Background and Aims: Gastric cancer (GC) is a common cause of cancer mortality.  There are well-documented prognostic factors for GC but these have not been rigorously examined using an Australian context.  This study examines the clinical, surgical and histopathological variables associated with survival in a GC cohort from a predominantly European-based population in Australia, and compares these to known prognostic variables. 

Methods:  A cohort of patients undergoing curative resection for GC enrolled in an ongoing tissue bank study from 1999-2009 was analysed.  Prospectively collected demographic, surgical and pathological variables were available for this cohort.  The primary endpoints investigated were cancer specific overall survival (CS) and recurrence free survival (RFS) using multivariate cox-proportional hazards modelling. 

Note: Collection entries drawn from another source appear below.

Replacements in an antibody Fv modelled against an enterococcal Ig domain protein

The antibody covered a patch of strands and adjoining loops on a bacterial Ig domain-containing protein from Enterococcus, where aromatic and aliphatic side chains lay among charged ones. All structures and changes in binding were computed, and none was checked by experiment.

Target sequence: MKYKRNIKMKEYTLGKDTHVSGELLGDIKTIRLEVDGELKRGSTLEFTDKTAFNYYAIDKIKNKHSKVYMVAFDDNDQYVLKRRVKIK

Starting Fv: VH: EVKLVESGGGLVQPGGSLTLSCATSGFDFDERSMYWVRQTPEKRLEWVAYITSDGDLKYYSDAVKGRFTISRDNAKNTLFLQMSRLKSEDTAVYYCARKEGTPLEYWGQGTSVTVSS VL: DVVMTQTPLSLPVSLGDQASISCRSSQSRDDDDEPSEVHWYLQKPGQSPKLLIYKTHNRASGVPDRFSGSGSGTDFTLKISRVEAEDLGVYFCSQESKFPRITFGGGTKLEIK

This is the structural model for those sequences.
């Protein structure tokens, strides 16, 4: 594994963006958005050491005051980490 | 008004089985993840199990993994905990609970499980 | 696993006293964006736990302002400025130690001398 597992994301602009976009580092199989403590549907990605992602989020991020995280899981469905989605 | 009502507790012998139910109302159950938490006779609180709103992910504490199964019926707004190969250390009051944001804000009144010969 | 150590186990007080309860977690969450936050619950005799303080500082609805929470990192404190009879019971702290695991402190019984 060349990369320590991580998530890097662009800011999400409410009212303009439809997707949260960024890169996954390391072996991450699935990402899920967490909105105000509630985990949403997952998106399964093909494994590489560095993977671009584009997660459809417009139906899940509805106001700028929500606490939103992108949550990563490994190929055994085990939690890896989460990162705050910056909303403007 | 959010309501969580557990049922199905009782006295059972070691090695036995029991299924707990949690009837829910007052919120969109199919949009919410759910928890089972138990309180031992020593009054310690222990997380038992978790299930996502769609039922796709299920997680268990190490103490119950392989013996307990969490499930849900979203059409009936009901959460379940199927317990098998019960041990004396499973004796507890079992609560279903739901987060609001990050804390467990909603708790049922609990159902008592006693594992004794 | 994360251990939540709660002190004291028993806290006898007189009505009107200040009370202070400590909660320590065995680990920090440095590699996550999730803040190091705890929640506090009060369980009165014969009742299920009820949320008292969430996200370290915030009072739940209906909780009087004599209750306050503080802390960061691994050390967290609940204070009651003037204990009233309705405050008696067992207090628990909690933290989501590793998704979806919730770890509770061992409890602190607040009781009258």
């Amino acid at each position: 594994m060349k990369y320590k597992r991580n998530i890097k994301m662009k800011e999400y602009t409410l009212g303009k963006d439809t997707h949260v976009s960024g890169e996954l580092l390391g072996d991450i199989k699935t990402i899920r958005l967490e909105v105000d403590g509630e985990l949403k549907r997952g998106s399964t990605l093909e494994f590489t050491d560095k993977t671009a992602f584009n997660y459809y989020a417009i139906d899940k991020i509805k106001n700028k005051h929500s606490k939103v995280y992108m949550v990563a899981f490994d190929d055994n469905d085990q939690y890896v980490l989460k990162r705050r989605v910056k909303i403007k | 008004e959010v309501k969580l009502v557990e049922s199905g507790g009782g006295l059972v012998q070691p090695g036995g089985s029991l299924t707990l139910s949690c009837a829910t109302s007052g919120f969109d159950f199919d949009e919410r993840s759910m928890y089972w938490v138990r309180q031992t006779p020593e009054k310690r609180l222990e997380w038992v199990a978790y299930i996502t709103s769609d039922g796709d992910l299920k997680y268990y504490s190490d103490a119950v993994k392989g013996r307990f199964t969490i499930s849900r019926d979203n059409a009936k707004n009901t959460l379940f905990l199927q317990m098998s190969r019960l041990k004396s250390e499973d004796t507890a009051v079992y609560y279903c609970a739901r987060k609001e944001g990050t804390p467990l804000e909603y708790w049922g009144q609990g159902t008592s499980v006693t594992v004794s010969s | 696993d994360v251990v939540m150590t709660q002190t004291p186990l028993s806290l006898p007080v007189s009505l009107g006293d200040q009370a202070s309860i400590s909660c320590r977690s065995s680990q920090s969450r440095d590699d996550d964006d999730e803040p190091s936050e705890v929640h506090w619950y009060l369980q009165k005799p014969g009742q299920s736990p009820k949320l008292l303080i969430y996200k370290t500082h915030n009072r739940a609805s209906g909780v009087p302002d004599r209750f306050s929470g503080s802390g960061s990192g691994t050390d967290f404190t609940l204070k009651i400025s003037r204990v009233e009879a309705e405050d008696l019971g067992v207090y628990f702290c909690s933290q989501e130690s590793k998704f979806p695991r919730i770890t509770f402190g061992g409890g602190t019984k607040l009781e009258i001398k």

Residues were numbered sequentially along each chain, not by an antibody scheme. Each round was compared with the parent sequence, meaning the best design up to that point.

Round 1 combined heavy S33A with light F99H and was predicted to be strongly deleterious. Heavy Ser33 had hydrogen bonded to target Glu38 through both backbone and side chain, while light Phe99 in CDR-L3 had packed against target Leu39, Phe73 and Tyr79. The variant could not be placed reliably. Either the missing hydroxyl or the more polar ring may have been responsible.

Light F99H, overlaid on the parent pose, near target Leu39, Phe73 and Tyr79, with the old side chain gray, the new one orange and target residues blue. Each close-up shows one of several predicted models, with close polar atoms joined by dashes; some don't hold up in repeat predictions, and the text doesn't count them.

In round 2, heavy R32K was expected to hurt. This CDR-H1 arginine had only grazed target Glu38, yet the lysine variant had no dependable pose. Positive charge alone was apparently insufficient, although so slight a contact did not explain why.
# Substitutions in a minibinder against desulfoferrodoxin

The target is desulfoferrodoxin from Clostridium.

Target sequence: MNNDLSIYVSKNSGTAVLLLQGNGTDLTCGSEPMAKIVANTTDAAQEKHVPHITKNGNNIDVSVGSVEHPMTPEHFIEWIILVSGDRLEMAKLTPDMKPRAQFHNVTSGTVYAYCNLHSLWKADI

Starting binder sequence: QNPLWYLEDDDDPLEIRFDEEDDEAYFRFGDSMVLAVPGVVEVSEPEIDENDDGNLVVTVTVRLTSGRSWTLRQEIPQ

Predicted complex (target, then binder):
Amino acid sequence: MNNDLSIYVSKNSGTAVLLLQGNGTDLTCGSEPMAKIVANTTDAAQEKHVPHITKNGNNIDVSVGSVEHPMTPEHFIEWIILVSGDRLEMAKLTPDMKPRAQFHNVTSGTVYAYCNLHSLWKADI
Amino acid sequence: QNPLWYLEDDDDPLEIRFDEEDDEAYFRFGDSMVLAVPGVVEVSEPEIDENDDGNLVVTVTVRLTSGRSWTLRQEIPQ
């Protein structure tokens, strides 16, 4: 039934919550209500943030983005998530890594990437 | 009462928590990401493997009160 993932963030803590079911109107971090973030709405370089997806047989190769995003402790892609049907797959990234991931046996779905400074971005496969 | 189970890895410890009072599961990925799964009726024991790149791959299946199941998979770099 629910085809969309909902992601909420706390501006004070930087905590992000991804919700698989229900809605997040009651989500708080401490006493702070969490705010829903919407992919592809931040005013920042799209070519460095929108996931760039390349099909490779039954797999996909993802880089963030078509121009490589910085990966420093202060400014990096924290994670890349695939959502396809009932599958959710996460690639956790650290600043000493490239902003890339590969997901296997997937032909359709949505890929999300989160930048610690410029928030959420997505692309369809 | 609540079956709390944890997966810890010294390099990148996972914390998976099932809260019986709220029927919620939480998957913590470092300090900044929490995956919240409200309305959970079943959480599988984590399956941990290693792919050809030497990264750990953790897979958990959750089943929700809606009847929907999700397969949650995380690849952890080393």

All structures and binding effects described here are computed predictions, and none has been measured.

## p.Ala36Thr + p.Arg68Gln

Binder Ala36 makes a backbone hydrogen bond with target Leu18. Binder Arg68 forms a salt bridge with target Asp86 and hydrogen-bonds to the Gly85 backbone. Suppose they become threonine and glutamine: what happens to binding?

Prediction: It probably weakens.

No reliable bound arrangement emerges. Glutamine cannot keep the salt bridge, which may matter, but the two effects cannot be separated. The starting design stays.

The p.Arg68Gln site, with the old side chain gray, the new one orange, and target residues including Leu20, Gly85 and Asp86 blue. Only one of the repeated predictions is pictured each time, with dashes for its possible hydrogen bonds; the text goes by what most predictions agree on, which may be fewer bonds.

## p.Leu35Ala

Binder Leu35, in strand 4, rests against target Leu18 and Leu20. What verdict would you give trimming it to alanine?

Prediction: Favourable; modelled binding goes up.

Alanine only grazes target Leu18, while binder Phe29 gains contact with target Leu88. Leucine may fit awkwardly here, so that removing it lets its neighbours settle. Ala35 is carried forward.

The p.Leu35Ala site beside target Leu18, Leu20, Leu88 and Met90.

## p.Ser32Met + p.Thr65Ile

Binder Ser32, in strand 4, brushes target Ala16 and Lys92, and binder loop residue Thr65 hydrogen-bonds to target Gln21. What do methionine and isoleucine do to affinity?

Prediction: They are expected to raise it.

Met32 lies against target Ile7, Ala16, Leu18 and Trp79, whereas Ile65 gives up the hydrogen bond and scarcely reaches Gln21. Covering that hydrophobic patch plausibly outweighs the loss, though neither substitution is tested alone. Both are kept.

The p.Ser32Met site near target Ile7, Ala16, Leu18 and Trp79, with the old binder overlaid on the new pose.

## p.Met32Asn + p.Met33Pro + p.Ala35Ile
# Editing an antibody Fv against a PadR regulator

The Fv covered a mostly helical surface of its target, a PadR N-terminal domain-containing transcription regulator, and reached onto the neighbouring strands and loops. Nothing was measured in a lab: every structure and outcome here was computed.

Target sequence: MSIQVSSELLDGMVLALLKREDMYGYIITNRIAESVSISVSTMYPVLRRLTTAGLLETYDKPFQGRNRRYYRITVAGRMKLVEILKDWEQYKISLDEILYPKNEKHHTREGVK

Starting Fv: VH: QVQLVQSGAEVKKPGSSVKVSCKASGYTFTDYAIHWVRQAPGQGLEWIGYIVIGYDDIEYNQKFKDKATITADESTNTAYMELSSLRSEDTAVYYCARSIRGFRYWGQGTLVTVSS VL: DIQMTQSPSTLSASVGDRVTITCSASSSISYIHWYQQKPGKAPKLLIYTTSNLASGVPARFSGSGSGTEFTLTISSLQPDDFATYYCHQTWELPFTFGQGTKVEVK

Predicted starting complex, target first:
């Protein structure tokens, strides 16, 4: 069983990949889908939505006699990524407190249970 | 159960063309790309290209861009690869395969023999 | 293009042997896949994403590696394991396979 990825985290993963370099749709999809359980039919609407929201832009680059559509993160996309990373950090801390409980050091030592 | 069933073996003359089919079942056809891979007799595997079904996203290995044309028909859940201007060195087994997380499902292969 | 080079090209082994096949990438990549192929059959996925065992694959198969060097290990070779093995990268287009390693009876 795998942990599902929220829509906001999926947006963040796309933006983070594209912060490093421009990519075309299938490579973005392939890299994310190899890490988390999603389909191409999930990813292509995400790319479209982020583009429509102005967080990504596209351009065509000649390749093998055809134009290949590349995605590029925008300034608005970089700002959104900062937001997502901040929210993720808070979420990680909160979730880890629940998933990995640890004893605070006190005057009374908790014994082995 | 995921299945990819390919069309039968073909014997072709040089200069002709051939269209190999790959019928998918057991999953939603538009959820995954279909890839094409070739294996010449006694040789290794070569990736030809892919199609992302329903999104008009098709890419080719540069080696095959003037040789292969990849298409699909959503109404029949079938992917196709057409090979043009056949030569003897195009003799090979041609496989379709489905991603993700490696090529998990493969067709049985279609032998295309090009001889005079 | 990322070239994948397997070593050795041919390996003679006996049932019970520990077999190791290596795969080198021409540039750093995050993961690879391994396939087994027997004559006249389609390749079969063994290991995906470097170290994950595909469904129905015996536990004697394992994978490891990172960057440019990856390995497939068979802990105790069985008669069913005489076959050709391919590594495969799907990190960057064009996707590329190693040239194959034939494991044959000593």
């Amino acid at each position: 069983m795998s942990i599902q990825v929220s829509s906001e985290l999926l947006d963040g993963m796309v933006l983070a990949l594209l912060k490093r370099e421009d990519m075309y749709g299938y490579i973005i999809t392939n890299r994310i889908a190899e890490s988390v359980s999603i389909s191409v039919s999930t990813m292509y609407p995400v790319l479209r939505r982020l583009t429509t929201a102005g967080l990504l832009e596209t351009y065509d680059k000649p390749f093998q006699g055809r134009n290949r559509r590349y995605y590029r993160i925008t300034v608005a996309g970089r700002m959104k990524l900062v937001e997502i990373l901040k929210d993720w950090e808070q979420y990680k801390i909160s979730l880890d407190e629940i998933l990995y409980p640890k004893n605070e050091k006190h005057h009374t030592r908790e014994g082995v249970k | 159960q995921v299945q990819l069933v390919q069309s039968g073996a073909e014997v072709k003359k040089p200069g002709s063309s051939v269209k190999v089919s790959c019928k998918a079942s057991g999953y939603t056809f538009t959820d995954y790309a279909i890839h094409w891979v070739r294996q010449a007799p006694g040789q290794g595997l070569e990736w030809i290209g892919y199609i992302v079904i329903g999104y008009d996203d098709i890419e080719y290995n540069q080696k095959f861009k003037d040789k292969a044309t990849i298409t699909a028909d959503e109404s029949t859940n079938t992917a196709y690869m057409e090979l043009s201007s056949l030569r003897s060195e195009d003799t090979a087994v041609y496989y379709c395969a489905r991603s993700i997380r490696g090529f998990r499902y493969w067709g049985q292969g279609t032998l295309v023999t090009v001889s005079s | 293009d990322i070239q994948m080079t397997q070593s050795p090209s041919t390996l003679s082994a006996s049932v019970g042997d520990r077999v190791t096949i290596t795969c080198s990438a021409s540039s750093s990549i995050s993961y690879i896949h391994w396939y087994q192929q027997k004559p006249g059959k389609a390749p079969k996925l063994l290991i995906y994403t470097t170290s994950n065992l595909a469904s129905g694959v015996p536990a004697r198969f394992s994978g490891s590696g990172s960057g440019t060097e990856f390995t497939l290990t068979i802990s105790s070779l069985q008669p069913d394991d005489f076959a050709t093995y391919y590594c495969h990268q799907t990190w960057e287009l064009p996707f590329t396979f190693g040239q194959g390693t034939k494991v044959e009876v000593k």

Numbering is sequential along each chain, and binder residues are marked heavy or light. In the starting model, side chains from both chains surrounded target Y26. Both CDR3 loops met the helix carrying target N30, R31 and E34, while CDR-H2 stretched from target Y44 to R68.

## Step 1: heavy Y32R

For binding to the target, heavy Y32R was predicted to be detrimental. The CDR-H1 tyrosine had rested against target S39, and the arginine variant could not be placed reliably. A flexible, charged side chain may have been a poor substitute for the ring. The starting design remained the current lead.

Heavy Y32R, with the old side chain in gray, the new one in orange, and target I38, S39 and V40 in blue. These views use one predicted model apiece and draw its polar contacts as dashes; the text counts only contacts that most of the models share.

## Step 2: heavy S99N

Results.  Overall five-year CS was 45.9%, five-year RFS was 44.7%, and 30-day mortality was 2.2%.  Variables showing significance on multivariate analysis for CS and RFS were AJCC stage, Lauren classification, and age.  Five-year overall survival (OS) was 39.7%.  The poorer OS seen in this cohort relative to some international cohorts may reflect lower rates of D2 resection and lymph node sampling.  The difference in survival seen by Lauren classification in this cohort adds further evidence to this being an important prognostic factor in GC. 

Conclusion. This study demonstrates that the prognostic variables for a predominantly Western GC population are congruent with published prognostic features of GC. These findings emphasise the importance of the pathological review as well as the surgical procedure in allocating prognosis in GC.